I nodded. “Yeah, this is my second job.” I really needed the money.
“What do you do during the day?”
I blushed. “I run the snow cone cart over at Broadway at the Beach. It’s just a summer job.”
“What’s your favorite flavor?”
“Original,” he noted.
“How about you?”
“A classic,” I said as he moved closer, once again taking over my personal space.
“What can I say?” he murmured. “Classics never go out of style.”
The way he stepped closer, staring at my lips, I thought he was going to kiss me again. A tremor of delicious anticipation moved through me as I waited to see if this kiss would be anything like the last.
But he didn’t kiss me.
“I’ll see you tomorrow, Harlow.”
My eyes snapped open as he turned and walked back to his car.
I let out a shaky breath. I waited until he backed away before putting my car into drive and pulling out.
It took the entire drive home for my heart rate to return to normal.
I stopped for coffee on the way to work the next morning. Even at nine thirty in the morning, the temperatures were climbing, so I ordered an iced latte to go. Today was going to be ridiculously hot and I was going to swelter. Whatever possessed me to take a job that required me to be outside all day was beyond me. Oh, wait. I did know. It was the same reason I got a job as a stripper.
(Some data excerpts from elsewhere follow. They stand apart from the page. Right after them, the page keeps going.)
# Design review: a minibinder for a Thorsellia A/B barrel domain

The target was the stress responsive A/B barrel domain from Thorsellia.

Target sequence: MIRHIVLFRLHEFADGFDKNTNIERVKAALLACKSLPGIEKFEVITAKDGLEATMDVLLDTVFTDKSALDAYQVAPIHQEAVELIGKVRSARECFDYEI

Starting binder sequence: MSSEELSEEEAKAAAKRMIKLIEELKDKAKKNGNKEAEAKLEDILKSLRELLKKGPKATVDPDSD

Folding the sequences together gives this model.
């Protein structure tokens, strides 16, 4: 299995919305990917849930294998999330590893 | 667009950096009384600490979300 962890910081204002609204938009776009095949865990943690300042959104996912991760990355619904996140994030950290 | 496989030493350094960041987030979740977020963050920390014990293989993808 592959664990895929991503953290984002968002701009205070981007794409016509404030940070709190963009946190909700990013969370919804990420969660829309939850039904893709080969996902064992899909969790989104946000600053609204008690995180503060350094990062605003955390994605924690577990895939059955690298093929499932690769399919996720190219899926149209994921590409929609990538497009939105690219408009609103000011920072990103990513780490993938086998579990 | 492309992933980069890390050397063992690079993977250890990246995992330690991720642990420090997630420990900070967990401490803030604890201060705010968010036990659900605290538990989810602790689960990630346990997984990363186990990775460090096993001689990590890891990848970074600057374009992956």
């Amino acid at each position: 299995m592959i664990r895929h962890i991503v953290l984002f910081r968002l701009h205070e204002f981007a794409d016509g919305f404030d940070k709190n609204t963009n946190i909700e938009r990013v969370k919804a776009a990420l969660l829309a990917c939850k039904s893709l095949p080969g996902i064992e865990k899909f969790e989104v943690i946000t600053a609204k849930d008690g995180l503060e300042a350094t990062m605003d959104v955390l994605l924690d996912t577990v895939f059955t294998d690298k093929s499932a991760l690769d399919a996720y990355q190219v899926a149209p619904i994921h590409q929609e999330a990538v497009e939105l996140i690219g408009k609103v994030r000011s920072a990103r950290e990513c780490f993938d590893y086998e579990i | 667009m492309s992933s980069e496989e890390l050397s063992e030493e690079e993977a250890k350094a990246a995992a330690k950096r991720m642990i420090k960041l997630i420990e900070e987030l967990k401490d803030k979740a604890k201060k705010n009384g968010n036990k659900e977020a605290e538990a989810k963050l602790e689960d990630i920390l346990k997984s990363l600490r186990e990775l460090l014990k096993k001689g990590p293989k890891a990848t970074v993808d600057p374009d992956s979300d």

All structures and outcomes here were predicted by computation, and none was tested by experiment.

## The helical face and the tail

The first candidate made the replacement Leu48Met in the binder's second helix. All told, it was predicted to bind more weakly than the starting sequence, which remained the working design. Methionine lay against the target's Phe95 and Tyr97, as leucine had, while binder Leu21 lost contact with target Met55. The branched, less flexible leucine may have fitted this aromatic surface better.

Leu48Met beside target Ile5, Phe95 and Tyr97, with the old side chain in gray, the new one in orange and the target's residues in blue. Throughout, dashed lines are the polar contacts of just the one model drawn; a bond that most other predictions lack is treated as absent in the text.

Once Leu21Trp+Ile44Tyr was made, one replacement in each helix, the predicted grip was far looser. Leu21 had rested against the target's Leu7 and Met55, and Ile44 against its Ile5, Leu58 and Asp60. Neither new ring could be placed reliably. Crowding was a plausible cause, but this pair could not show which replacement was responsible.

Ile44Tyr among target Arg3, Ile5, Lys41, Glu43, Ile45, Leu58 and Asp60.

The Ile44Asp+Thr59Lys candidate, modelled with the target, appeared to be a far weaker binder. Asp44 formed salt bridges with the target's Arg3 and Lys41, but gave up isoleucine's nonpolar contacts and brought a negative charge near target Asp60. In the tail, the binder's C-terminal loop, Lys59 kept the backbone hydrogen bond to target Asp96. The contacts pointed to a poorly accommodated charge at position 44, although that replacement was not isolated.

I needed money.
I turned the AC on in my car as high as it would go and enjoyed the icy feeling on the surface of my skin because the minute I stepped outside again, I would do nothing but sweat the entire day.
Oh well. Between the sweating and the dancing, I was going to be in great shape by the end of the summer.
I parked my car and headed into the tiny snow cone headquarters—the little office off the shops where the snow cone carts and supplies were stored. I used my key to unlock the door and go inside to get what I needed for the day.
I worked quickly, stocking the cart with ice and flavorings. I made sure I had cash in the register and enough change to get me started. I tucked the folded umbrella beneath my arm, set my coffee, which was already sweating and turning watery, on top of the cart, and then headed to my spot near the water.
Broadway at the Beach is one of Myrtle Beach’s main tourist attractions. It is sort of like an outdoor mall where people can shop, eat, and have a great time. It sits around a lake of sorts that is home to huge orange koi (that people can feed for a quarter) and ducks and birds of all kinds. People can also rent paddle boats and take captained boat rides.
There’s also a mini golf place where a dragon pokes his head out of his lair every thirty minutes and blows out smoke and puts on a little show for people to watch. It’s cute, but hearing it over and over all day stopped being cute for me a long time ago.
On the far end of Broadway lies Ripley’s Aquarium. It’s one of my favorite places to go. Even when it’s packed with people (which is practically always). I always felt isolated and calm. All the water, the way the fish swam buoyantly through the water was very soothing to me after a very long day in the sun and crowds. Oh, and the massive air-conditioning inside helped too.
There is a wooden bridge on each end of Broadway, both connecting each side of the shops together. And it was on one of the ends of these bridges that I parked my cart.
I did so quickly and put up the umbrella so I could dive beneath it and at least be in the shade. My Snow Cone Heaven T-shirt was already sticking to my skin and I rolled up the sleeves to my shoulders to allow more air to move around me. Then I tied the excess length of the shirt into a knot at my back.
Once the cart was ready, I sat down in my chair in the shade and sipped my coffee, people watching as the crowd began to grow.
I doled out a lot of snow cones that morning because the heat was so brutal. As I hid beneath the umbrella, I heard my cell ring from the back pocket of my white shorts.
I smiled. “Hey, Roxie.” I knew it had to be her because who else would call me Violet?
“You ready for tonight?”
Umm, actually I wasn’t. I was trying not to think about the fact I would be stripping every hour on the hour tonight. “Not really,” I confessed.